OPKO has a proprietary AntagoNAT technology platform which involves designing specific oligonucleotide molecules to target a non-coding Natural Antisense Transcript of a target gene resulting in up-regulation of the targeted gene to increase production of a protein, such as IDUA.
Penn Center for Orphan Disease Research and Therapy
The Penn Center for Orphan Disease Research at the Raymond and Ruth Perelman School of Medicine at the University of Pennsylvania is an interdisciplinary center focused on discovering novel treatments for orphan diseases.
About OPKO Health, Inc.
We are a multi-national biopharmaceutical and diagnostics company that seeks to establish industry-leading positions in large and rapidly growing medical markets by leveraging our discovery, development and commercialization expertise and our novel and proprietary technologies.

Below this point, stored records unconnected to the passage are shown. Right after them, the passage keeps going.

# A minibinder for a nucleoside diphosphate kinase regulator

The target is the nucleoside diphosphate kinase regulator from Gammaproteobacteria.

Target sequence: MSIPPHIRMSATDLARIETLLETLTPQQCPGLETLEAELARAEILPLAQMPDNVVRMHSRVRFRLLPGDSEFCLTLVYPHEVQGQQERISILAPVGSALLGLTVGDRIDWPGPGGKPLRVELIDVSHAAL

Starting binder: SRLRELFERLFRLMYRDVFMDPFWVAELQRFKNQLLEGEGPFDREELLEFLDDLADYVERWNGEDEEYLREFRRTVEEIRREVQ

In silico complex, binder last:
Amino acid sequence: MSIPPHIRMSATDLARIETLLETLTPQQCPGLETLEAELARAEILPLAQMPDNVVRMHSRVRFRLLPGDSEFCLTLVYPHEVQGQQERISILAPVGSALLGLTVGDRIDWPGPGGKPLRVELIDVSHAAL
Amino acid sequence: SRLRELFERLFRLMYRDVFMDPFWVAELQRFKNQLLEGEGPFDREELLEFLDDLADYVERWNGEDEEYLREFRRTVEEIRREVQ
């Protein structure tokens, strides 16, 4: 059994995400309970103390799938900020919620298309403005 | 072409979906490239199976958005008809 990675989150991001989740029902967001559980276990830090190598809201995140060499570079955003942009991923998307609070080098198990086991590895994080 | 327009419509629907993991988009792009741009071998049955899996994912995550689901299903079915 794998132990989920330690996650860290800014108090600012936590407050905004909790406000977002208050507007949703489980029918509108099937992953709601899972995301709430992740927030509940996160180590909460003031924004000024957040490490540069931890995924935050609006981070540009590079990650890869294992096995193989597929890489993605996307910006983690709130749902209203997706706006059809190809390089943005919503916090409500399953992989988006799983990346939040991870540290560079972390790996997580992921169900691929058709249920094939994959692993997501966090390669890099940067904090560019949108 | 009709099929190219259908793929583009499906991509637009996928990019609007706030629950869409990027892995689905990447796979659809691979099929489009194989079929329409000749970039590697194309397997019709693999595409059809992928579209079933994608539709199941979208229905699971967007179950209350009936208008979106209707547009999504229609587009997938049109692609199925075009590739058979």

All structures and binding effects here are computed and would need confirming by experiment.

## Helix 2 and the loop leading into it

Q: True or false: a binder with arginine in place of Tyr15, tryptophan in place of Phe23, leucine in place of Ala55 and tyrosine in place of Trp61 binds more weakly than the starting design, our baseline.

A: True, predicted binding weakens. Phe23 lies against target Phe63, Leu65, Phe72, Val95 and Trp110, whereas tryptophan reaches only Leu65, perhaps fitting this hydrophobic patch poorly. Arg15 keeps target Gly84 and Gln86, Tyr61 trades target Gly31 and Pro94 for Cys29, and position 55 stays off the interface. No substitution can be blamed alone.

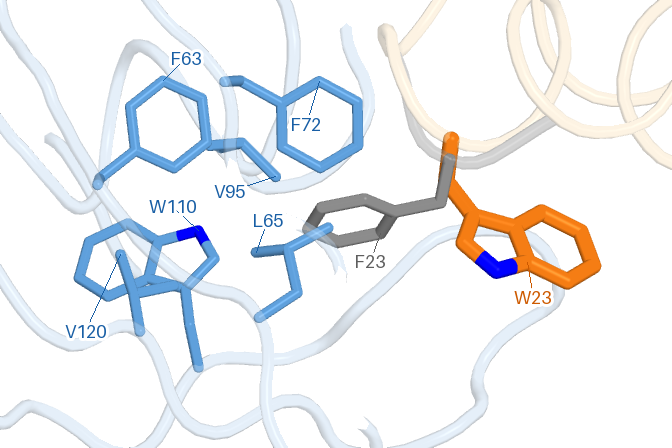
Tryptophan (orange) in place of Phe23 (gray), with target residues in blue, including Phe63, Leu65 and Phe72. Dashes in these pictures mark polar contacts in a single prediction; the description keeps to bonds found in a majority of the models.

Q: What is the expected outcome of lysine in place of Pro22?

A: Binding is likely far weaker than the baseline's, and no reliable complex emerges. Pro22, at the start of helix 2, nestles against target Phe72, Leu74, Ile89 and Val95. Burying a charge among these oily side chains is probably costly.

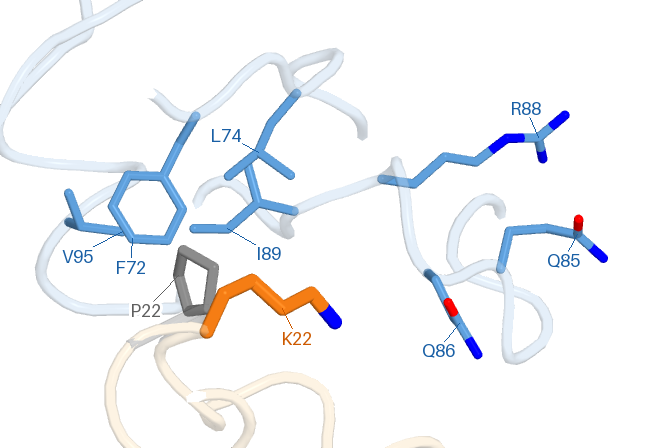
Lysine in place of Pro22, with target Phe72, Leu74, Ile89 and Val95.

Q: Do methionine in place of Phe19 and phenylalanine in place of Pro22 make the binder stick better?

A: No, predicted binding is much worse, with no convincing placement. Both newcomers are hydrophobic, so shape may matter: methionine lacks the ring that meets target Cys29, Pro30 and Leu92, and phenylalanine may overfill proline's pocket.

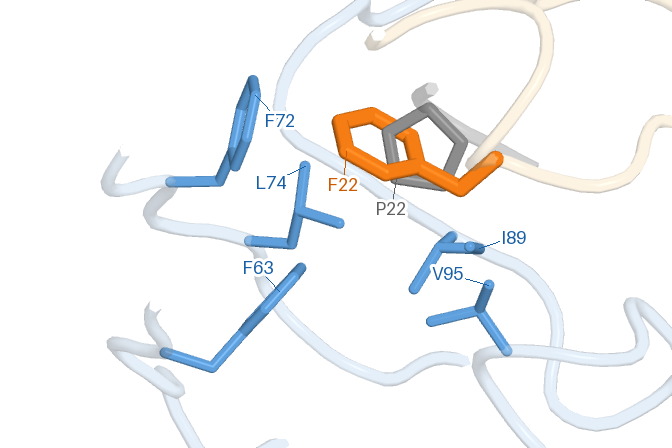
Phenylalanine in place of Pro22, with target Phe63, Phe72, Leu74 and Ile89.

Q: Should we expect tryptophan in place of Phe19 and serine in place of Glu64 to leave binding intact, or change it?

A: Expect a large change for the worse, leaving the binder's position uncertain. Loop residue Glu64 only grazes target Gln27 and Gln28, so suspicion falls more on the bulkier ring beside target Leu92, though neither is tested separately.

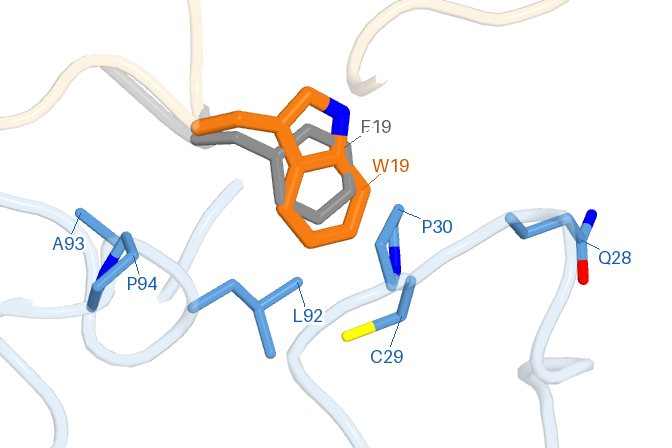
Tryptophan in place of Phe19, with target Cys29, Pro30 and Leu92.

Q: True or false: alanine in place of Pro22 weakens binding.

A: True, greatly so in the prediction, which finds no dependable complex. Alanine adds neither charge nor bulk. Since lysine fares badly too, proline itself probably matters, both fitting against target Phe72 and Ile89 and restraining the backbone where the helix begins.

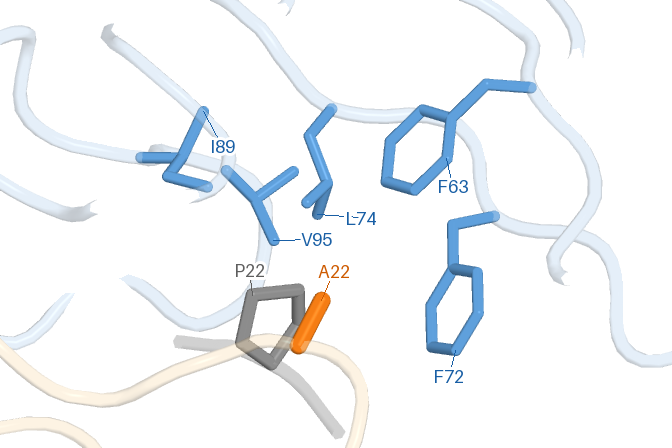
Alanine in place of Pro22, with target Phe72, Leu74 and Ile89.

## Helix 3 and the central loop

Certain of the statements made in this press release are "forward-looking statements," as that term is defined under the Private Securities Litigation Reform Act of 1995 (PSLRA), which statements may be identified by words such as "expects," "plans," "projects," "will," "may," "anticipates," "believes," "should," "could," "intends," "estimates," and other words of similar meaning, including statements regarding the effectiveness of our technology platform, therapeutic modality for up-regulation of the targeted gene to increase production of a protein, and our ability to develop and commercialize therapeutic agents to treat MPS1. Many factors, including those described in our filings with the Securities and Exchange Commission, could cause actual results or developments to differ materially from those projected or implied in these forward-looking statements, including that clinical trials may fail and not be successful or achieve the expected results or effectiveness, and may not generate data that would support the approval or marketing of these or other products, that others may develop products, including other early stage products which are superior to the products we are developing, and that the products, if developed, may not have advantages over other marketed products.

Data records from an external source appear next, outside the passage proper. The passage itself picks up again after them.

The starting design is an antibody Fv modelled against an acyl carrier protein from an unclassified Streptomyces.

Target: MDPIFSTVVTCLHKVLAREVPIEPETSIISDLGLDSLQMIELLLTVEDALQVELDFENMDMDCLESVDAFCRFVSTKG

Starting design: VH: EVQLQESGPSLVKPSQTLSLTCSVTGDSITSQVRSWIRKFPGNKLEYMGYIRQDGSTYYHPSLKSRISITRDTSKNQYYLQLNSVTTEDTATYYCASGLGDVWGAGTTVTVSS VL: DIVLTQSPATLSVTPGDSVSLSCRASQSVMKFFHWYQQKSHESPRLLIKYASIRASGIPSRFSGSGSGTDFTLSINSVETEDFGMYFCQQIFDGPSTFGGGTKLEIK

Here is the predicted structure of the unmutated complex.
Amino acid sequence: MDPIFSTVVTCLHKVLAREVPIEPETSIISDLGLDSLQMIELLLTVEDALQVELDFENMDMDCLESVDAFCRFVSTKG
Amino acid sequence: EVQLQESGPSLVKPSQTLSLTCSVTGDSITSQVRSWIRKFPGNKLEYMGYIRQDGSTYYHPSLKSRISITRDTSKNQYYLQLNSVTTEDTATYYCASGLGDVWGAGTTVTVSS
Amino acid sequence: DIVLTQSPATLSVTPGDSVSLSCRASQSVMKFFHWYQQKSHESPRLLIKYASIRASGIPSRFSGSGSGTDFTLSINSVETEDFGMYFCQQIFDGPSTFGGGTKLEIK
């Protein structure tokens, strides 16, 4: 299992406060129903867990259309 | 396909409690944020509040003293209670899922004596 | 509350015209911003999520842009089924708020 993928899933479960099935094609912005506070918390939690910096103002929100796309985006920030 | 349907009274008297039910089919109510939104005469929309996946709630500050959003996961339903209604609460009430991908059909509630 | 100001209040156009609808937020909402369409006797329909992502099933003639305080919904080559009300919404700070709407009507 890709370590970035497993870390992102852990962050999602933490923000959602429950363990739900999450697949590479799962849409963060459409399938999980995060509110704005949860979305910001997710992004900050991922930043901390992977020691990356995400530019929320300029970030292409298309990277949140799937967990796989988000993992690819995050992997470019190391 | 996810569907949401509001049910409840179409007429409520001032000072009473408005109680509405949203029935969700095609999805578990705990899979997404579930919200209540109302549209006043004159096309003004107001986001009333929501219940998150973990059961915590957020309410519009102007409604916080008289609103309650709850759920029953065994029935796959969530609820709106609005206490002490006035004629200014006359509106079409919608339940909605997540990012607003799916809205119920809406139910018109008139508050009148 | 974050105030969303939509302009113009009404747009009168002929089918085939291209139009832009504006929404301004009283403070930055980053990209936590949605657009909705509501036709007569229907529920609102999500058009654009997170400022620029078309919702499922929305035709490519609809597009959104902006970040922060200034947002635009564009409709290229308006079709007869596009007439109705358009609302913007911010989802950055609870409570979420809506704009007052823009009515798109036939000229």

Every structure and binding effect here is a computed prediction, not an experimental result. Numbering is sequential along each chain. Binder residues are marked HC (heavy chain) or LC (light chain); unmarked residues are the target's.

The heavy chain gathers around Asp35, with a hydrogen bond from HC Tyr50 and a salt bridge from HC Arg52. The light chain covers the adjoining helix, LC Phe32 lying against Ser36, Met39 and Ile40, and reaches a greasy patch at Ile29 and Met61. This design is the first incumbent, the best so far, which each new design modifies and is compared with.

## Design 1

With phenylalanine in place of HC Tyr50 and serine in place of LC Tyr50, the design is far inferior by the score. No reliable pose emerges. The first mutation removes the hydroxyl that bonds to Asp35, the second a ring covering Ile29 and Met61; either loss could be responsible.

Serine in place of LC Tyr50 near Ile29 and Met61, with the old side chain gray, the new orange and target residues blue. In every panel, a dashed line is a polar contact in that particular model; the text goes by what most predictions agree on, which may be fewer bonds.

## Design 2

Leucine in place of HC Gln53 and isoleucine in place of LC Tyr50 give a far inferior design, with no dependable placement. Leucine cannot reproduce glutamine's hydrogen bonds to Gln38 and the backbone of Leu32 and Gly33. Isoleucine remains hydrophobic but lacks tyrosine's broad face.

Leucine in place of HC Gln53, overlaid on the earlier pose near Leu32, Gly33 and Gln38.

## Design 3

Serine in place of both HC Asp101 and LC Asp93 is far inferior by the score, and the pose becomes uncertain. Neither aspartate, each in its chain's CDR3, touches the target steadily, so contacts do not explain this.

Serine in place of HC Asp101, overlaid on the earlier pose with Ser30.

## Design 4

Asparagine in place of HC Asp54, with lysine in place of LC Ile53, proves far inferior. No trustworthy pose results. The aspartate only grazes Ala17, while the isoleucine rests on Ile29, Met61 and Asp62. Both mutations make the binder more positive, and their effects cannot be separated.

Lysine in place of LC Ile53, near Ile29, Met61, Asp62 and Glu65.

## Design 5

In addition, forward-looking statements may also be adversely affected by risks inherent in funding, developing and obtaining regulatory approvals of new, commercially-viable and competitive products and treatments, general market factors, competitive product development, product availability, federal and state regulations and legislation, the regulatory process for new products and indications, manufacturing issues that may arise, patent positions and litigation, among other factors. The forward-looking statements contained in this press release speak only as of the date the statements were made, and we do not undertake any obligation to update forward-looking statements. We intend that all forward-looking statements be subject to the safe-harbor provisions of the PSLRA.